Hello! This past week has seen several developments ranging from the Supreme Court stating that Trial Courts cannot impose life imprisonment to the Bangladesh International Crimes Tribunal passing judgment on 9 Liberation War prisoners. Happy Reading!

Greetings! TeLawgram presents a roundup of the biggest legal updates of the past week, and reading material therein, for your perusal. Happy Reading!

CfPs and Seminars


Supreme Court reiterates that Trial Court’s cannot impose life imprisonment for the remainder of life

On 16th February 2021, A two-judge bench of the Supreme Court comprising Justice Indu Malhotra and Justice Ajay Rastogi, approved the sentence of imprisonment for the remainder of natural life imposed by a Trial Court. The appellant was convicted under Section 302 of the Indian Penal Code for poisoning and murdering two children. The appellant contested the legality of the sentence imposed by the Trial Court by relying on Union of India v. V. Sriharan @ Murugan where the Supreme Court stated that modified punishments for offences can only be imposed by the High Courts and the Supreme Court. The Court approved the sentence of the Trial Court because of the motive behind the crime. However, it noted that the appellant was “correct on legal principles” and reaffirmed that the Trial Court cannot impose modified sentences.

Suggested Readings: 

  1. The judgement can be found here.  
  2. Nishant Gokhale, Life Imprisonment in India: A Short History of a Long Sentence, 11 NUJS L. Rev 395 (2018).  
  3. Manwendra Kumar Tiwari, Shades of Life Imprisonment and the Issue of Primacy between Union and State in Releasing Life Convicts in India, 7 RMLNLU Journal 65 (2015). 
  4. Himanshu Agarwal & Amartya Kanjilal, Life without Remission: An Irreviewable and Unconstitutional Punishment (Sept. 4, 2019),
  5. Vikram Aditya Narayan, Sentencing and the Possibility of Reform in India (Jan. 26, 2016),

The Supreme Court directs police officers to pay Rs. 3.5 lakhs to the legal heirs of custodial violence victims

A two-judge bench of the Supreme Court comprising Justice Ashok Bhushan and Justice Ajay Rastogi upheld the conviction of two police officers under Section 324 of the Indian Penal Code (IPC) and observed, “The offence committed by the accused is not against the deceased alone but against humanity.” The two officers had brutally assaulted the deceased who went to the police station to file a complaint.

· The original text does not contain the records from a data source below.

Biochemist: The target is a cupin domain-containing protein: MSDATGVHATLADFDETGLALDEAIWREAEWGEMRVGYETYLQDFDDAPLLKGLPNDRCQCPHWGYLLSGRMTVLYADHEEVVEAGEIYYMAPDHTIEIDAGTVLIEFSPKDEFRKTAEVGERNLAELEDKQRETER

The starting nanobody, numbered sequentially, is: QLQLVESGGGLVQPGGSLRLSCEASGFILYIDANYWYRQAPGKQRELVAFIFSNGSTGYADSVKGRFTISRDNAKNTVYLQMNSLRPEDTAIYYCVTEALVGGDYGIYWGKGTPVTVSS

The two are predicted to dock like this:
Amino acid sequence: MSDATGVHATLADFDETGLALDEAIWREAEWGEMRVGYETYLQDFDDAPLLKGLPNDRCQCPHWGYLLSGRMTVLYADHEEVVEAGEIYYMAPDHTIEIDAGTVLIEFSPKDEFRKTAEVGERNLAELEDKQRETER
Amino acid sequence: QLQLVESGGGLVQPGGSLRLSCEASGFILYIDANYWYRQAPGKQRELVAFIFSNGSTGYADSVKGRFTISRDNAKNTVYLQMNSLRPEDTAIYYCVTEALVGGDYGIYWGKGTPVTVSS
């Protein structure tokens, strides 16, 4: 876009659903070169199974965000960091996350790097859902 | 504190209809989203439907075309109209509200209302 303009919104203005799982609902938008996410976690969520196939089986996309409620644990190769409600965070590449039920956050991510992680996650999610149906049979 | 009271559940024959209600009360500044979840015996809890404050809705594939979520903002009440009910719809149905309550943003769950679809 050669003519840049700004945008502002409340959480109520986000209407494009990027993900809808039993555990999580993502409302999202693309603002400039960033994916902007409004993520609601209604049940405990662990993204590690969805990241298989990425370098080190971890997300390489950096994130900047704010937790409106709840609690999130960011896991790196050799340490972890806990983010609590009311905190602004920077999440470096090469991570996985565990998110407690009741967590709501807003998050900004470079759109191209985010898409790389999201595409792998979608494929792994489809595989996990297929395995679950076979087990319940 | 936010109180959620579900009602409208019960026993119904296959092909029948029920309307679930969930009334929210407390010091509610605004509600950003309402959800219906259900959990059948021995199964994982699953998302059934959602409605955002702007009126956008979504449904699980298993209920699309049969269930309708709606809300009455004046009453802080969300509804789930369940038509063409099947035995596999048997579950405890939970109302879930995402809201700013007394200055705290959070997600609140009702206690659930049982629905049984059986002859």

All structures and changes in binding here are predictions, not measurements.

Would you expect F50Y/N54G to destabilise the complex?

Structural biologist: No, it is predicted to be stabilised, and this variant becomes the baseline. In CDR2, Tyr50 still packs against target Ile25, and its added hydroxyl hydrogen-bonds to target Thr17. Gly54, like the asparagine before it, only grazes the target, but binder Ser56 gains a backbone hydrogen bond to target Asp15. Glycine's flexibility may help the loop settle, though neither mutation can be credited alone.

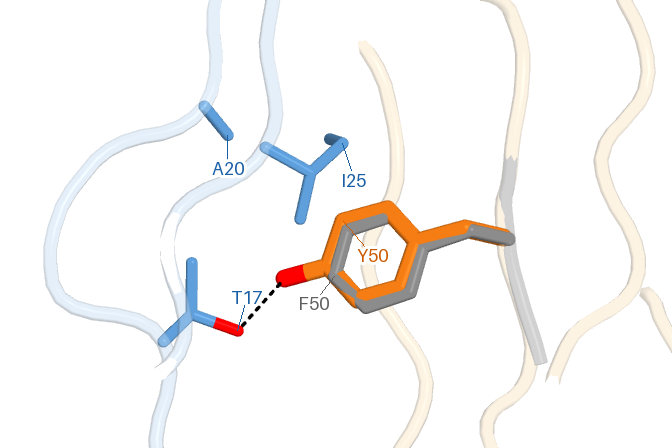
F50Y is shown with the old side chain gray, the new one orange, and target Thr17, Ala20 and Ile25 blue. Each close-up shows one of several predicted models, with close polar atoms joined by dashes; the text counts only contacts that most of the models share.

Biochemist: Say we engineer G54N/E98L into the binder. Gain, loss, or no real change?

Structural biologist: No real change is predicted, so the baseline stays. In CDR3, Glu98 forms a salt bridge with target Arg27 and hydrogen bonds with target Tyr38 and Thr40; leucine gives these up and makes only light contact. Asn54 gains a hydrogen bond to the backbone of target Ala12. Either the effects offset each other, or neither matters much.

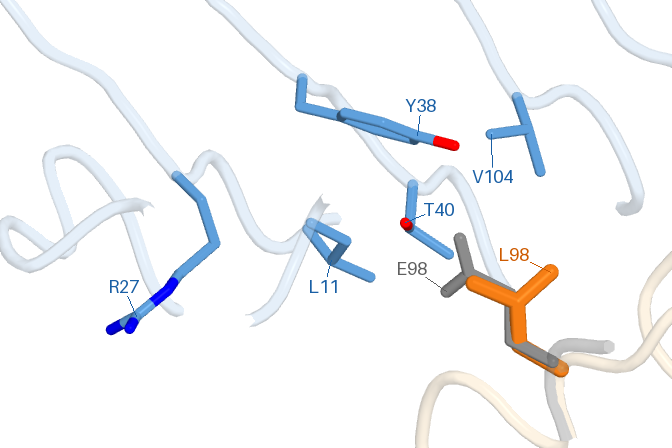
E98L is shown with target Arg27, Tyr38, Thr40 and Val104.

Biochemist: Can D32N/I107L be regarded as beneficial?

The court considered the ages of the police officers and directed them to pay a Rupees 3.5 lakhs to the legal heirs of the deceased and reduced their sentence from one year of imprisonment to six months. The Court refused to compound the offences since Section 320 of the Code of Criminal Procedure does not list grievous hurt under Section 324 of the IPC as a compoundable offence. 

Suggested readings: 

  1. The judgement can be found here.  
  2. Aditya Manubarwala, Revisiting India’s Obligations against Custodial Torture (May 19, 2017),
  3. Gahna Rajani & Himanshu Bhargava, Police in India: Protectors against Injustice or Perpetrators of Injustice? (Jul. 13, 2020),
  4. Jitendra Mishra, Custodial Atrocities, Human Rights and the Judiciary, 47 JILI 508 (2005).  
  5. Winy Daigavane, Presumption of Custodial Violence: A Need to Confront Police Brutality in India with Legislation (Jul. 13, 2020),

Jharkhand High Court clarifies the nature of Court’s role in victim compensation under the CrPC; rules that voluntary payment of compensation cannot be a ground for bail

The High Court of Jharkhand made observations on Section 357A  of the Code of Criminal Procedure (CrPC), which deals with the victim compensation scheme’s formulation. In Sumit Kumar Shaw and Ors. v. The State of Jharkhand and Anr., the Court explained that an accused person could not be burdened with the liability to pay compensation to the victim. Especially when the guilt or innocence is yet to be proven. Imposing liability will run counter to both the CrPC and the fundamental principle of criminal jurisprudence that a person is presumed innocent until proven guilty.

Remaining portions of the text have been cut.